Would you restate word for word the lines of the listing, beginning at the first and ending with the line that holds "How do they fit together?"?

» **Dataset content**:
================

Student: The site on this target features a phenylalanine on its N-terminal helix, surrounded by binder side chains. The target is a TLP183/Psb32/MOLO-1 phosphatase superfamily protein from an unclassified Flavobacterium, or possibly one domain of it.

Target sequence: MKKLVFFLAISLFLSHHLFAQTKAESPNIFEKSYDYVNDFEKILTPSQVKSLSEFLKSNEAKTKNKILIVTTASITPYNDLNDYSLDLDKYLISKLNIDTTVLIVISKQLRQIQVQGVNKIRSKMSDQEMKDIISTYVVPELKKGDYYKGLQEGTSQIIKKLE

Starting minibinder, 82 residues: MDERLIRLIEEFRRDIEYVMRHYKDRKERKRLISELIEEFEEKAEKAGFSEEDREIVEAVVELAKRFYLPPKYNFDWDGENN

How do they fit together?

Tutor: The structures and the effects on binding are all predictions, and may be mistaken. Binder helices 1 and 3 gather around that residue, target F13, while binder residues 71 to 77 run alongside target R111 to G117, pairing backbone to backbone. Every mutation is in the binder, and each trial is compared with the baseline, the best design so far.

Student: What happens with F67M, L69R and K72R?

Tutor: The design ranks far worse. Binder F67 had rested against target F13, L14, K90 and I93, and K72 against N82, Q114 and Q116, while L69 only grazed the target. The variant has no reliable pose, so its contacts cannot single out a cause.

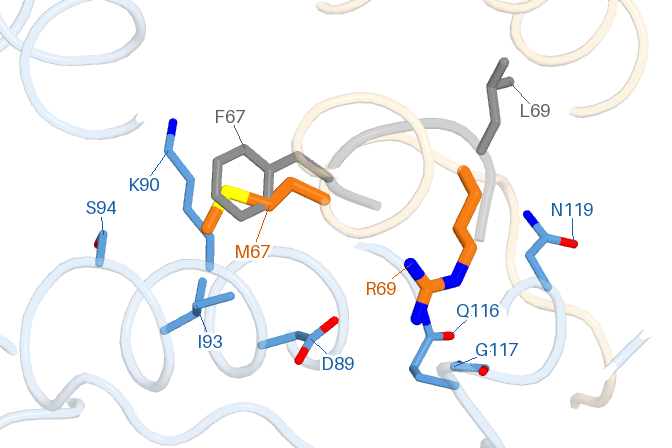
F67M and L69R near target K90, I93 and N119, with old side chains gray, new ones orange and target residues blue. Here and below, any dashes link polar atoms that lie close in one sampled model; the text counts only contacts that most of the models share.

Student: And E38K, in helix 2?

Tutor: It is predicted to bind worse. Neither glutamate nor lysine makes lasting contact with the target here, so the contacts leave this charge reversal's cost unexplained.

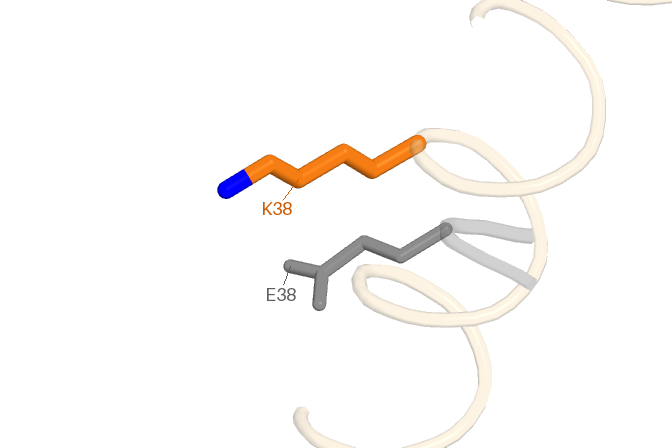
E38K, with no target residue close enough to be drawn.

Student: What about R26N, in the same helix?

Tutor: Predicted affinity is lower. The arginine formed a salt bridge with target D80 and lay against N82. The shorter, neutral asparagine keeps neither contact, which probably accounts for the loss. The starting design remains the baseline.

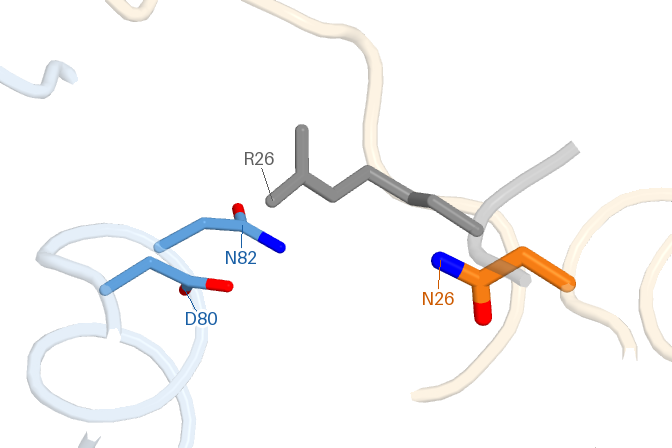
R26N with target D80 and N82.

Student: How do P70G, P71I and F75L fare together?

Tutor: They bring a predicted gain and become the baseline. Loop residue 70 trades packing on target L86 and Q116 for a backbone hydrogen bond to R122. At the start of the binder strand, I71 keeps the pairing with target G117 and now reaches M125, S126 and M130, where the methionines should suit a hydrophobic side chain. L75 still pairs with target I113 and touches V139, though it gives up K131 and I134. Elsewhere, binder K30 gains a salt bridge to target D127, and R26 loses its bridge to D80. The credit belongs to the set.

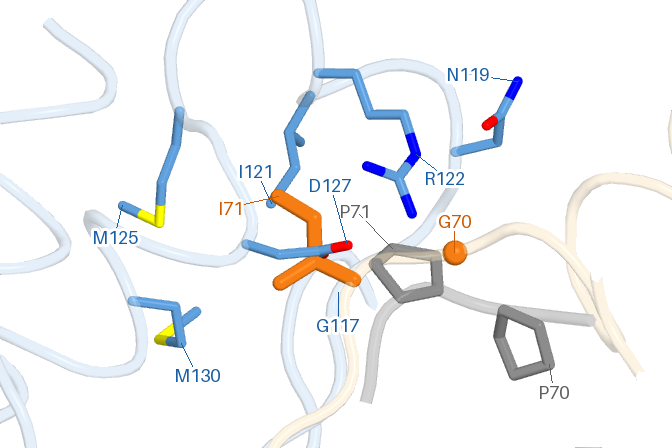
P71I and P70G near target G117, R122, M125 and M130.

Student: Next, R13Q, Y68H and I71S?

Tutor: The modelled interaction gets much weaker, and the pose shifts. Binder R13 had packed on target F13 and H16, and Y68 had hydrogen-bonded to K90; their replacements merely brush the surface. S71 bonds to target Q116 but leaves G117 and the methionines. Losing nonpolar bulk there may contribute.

================

» **Expected answer**:
Student: The site on this target features a phenylalanine on its N-terminal helix, surrounded by binder side chains. The target is a TLP183/Psb32/MOLO-1 phosphatase superfamily protein from an unclassified Flavobacterium, or possibly one domain of it.

Target sequence: MKKLVFFLAISLFLSHHLFAQTKAESPNIFEKSYDYVNDFEKILTPSQVKSLSEFLKSNEAKTKNKILIVTTASITPYNDLNDYSLDLDKYLISKLNIDTTVLIVISKQLRQIQVQGVNKIRSKMSDQEMKDIISTYVVPELKKGDYYKGLQEGTSQIIKKLE

Starting minibinder, 82 residues: MDERLIRLIEEFRRDIEYVMRHYKDRKERKRLISELIEEFEEKAEKAGFSEEDREIVEAVVELAKRFYLPPKYNFDWDGENN

How do they fit together?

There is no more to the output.